Lula, Judiciário, fanáticos, ladrões, suspeição

Manifestações populares com intenção de interferir no Judiciário. Sou a favor. É um direito do povo. O Judiciário é um poder do Estado, deve saber o que as ruas pensam e levar isso em conta. Mas, bem… com as devidas ponderações.

Sentenças não se devem fundar nas apreciações flutuantes de multidões. Rancores de rua, crendices religiosas, opinião do “povo” (in)formada por auditórios de TV: não haveria Estado de Direito se isso sustentasse posições judiciais.
                             
A mitologia cristã registra o julgamento de Jesus. Pilatos, a expressão do “sistema”, Roma, tentou protegê-lo. O povo o condenou ao Crucifagium, libertando Barrabás, acoimado pelos cristãos de “ladrão”. Pilatos lavou as mãos.

Essa é a história dos vencedores, é o jeito de contar as coisas que interessa e interessou aos donos do “sistema”. Por milênio e meio o poder do cristianismo deu fim físico a quem a interpretasse ou descrevesse de outro modo.

Hoje já se pode dizer sem medo que Barrabás era um judeu que lutava contra a dominação romana, fustigando as forças invasoras de sua pátria, e que o povo talvez soubesse muito bem o que fazia votando por sua libertação.

Barrabás foi preso após atacar soldados romanos na cidade de Cafarnaum. Cristo respondeu a processo porque contrariou crenças judaicas, declarando-se ele mesmo filho de divindade. O mais é poder de escrever a História.

Até hoje os cristãos dizem que Barrabás foi a escolha errada. Agora, os norte-americanos escolheram Donald Trump. O “sistema mancomunado” defendia Hilary Clinton.

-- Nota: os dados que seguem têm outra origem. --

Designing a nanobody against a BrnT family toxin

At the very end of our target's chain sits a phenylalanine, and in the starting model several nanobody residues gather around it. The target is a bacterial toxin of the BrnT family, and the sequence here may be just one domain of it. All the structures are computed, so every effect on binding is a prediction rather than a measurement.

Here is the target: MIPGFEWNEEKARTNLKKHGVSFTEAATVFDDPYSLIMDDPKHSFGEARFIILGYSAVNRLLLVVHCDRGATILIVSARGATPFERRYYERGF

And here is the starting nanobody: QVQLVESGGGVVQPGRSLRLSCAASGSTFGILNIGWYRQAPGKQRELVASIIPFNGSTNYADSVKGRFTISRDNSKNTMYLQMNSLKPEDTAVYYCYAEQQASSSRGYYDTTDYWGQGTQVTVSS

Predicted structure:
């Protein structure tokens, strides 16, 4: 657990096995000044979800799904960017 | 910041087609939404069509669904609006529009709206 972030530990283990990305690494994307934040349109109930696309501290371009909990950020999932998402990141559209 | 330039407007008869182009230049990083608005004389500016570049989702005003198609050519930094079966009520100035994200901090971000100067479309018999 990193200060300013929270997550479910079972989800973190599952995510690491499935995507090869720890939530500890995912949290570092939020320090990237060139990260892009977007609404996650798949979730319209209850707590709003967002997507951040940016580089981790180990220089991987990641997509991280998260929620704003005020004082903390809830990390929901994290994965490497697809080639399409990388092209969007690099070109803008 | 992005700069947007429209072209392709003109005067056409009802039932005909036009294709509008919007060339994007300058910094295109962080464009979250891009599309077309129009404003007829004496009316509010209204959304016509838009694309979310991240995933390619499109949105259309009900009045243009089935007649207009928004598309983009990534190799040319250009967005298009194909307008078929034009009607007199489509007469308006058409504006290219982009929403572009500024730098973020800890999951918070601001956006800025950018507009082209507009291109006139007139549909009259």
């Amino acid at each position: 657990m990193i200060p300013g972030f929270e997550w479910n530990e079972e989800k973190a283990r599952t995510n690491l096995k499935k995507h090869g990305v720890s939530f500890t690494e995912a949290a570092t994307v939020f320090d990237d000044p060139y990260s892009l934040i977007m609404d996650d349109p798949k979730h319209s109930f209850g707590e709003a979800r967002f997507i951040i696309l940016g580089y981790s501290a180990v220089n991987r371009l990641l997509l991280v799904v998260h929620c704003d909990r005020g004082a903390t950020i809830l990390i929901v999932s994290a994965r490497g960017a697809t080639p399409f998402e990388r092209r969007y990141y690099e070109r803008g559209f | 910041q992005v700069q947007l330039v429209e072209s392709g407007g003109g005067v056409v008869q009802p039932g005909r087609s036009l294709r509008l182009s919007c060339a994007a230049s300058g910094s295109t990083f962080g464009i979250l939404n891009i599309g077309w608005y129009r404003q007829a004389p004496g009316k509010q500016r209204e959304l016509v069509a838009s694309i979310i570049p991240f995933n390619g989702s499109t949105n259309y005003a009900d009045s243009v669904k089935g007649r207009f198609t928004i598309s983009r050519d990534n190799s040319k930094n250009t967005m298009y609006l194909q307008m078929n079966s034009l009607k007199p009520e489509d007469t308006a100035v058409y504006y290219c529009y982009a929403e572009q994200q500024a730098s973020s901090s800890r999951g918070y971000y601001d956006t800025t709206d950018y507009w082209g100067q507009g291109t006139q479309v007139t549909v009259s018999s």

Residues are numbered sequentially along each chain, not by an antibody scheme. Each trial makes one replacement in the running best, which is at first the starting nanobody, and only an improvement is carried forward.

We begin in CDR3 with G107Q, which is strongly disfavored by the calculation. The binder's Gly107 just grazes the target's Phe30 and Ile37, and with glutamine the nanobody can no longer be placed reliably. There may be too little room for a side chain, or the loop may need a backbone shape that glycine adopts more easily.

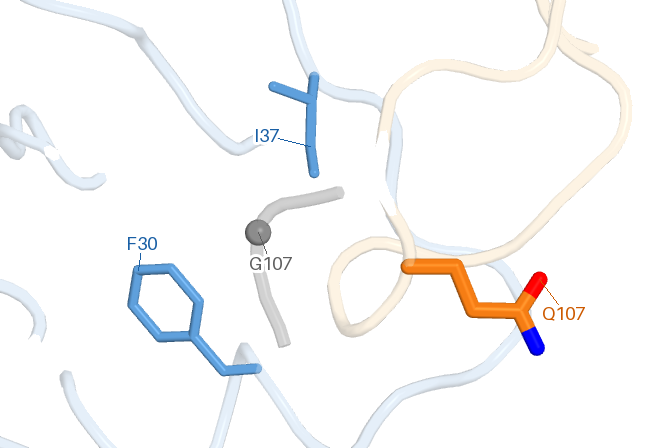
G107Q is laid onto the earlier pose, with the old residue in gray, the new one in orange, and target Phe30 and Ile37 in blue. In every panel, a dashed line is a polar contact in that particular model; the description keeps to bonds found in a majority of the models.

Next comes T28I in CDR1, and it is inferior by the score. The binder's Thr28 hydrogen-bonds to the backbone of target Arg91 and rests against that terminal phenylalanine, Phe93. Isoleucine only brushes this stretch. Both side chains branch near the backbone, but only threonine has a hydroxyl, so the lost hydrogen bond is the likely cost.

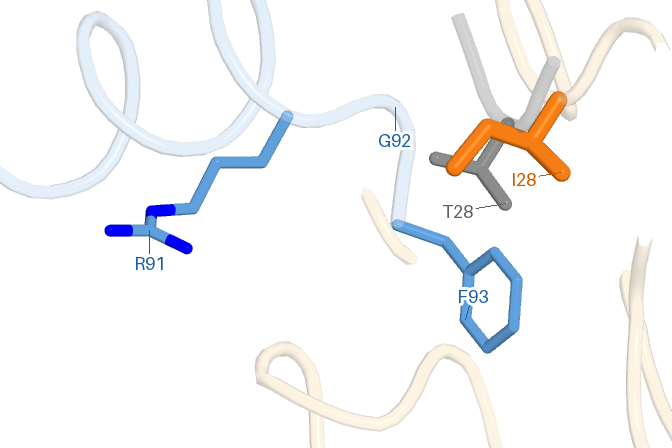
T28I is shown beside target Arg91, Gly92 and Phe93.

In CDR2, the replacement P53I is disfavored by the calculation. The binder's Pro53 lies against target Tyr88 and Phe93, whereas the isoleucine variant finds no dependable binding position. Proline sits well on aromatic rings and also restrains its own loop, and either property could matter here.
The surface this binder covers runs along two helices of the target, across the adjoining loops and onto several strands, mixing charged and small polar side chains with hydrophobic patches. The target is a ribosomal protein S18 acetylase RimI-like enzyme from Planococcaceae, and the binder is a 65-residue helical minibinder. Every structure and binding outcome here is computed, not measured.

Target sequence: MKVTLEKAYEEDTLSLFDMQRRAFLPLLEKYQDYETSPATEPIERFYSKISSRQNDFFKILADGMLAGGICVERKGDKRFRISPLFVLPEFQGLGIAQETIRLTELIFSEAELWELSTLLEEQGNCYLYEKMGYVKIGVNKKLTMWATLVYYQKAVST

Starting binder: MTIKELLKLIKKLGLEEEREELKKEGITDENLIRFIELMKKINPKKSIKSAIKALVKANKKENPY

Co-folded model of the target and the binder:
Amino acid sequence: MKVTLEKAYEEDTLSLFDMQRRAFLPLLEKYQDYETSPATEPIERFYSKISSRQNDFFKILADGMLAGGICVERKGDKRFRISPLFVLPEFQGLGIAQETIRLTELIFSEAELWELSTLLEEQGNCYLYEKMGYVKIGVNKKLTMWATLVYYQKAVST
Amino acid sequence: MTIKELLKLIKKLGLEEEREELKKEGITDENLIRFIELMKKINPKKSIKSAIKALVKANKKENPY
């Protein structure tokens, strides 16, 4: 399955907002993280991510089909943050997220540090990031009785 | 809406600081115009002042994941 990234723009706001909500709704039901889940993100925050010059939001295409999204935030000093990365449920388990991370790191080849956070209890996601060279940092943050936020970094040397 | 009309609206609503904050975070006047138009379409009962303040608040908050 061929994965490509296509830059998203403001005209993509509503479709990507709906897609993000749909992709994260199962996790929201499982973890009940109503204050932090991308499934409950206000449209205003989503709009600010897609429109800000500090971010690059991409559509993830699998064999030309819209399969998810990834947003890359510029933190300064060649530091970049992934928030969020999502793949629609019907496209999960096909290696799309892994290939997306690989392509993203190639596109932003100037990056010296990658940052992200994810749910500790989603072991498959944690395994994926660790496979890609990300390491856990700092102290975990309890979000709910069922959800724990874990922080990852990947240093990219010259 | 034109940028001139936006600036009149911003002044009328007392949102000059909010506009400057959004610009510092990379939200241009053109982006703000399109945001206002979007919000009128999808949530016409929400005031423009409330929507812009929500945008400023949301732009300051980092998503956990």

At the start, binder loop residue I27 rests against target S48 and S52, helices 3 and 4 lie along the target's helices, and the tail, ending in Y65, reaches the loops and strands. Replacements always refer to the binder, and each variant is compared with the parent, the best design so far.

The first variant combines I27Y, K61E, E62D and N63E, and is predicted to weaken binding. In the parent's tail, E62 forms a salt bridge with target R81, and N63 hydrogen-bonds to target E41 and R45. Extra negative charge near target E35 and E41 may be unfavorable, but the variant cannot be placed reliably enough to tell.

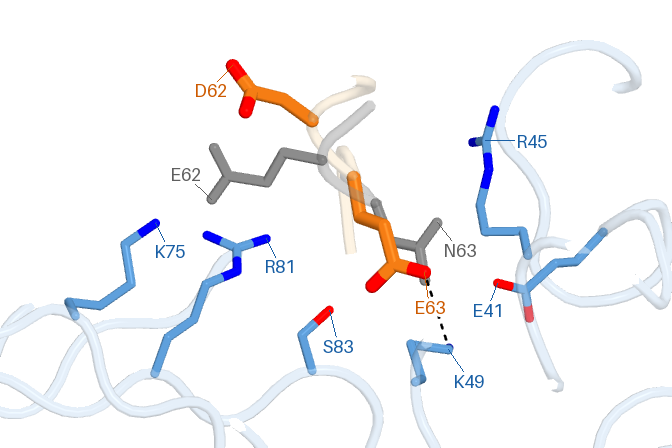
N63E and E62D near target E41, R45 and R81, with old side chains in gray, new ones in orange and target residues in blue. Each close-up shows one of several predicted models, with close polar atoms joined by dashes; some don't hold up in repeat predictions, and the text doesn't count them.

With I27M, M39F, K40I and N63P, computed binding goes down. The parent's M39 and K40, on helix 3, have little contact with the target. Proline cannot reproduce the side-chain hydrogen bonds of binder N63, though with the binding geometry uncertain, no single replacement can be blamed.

Quem se considera lúcido insiste que Trump foi má escolha.

E Lula com isso? Nada, a não ser o fato de que o petista é o cidadão mais apontado em pesquisas de opinião pública como desejado para presidir o País, e ele será brevemente julgado em grau de recurso pelo TRF-4.

Ah!, existe também o fato de que se pretende “invadir Porto Alegre para pressionar o Judiciário” a não confirmar a sentença de primeiro grau que condenou Lula, do que decorrerá a condição jurídica de sua candidatura à Presidência.

Lula é o político mais apreciado pelos eleitores, quase um terço. Ao mesmo tempo é o mais recusado de todos os possíveis candidatos, quase metade dos votantes. É um caso de amor e ódio sob apreciação de três desembargadores.

Ainda bem. Nas relações de amor e ódio que afetam o Brasil, se Lula fosse julgado em praça pública, como sectários de sua grei pretendem, talvez o resultado afluísse a um Trump (ou Bolsonaro) ou Barrabás (que nunca foi ladrão).

O ideal é que tudo transcorresse nas normais formalidades do Estado Democrático de Direito. Contudo, avaliando as circunstâncias, o prefeito da capital gaúcha pede o Exército (força de guerra) para dar conta da ordem pública.

A Frente Brasil Popular (havida por “de esquerda”) arvora-se internúncio popular. O Movimento Brasil Livre (declarado “de direita”) há-se por arauto do povo. A apreensão do Exército é o choque entre as organizações divergentes.

A FBL arranja um “congresso do povo”, o MBL espera “mais engajamento”. Vale perquirir sobre a legitimidade (autoconferida) de uma e de outra parte. Ambas apelam à Constituição. A Carta atribui a tarefa de julgar ao Judiciário.

Confio no Judiciário tanto quanto confio em qualquer instituição brasileira. Há-se de suspeitar, metodicamente, dos membros das instituições, não do institucional. Mas, aí, para acusar alguém, só se houver suspeita concreta.

Como os altos tribunais têm descontentado a todos os portadores das bandeiras “correligionárias” dos destinos do Brasil, nisso estou tranquilo, o julgamento será técnico e o fundamento do acórdão será expresso, como manda a lei.

Sim, claro, não creio em neutralidade ideológica de ninguém, nem na minha, muito menos na de juízes de carreira, em geral com a mentalidade formatada pelo dogmatismo da tradição teórica e prática do Direito.

Mas era “só o que faltava” transferir fé jurídica para grupos fanáticos organizados em torno de fascistas de direita ou de ladrões sedizentes de esquerda. O voto declarado técnico do juiz é mais civilizado do que o grito da “nossa” rua.

Agora, especialmente aos petistas, cabe certa deferência ao Direito. Se, “Cristo me acuda”, não erro nas contas, há três presidentes, cinco secretários, e três tesoureiros do PT presos. É muita gente e muito dinheiro para alegar suspeição.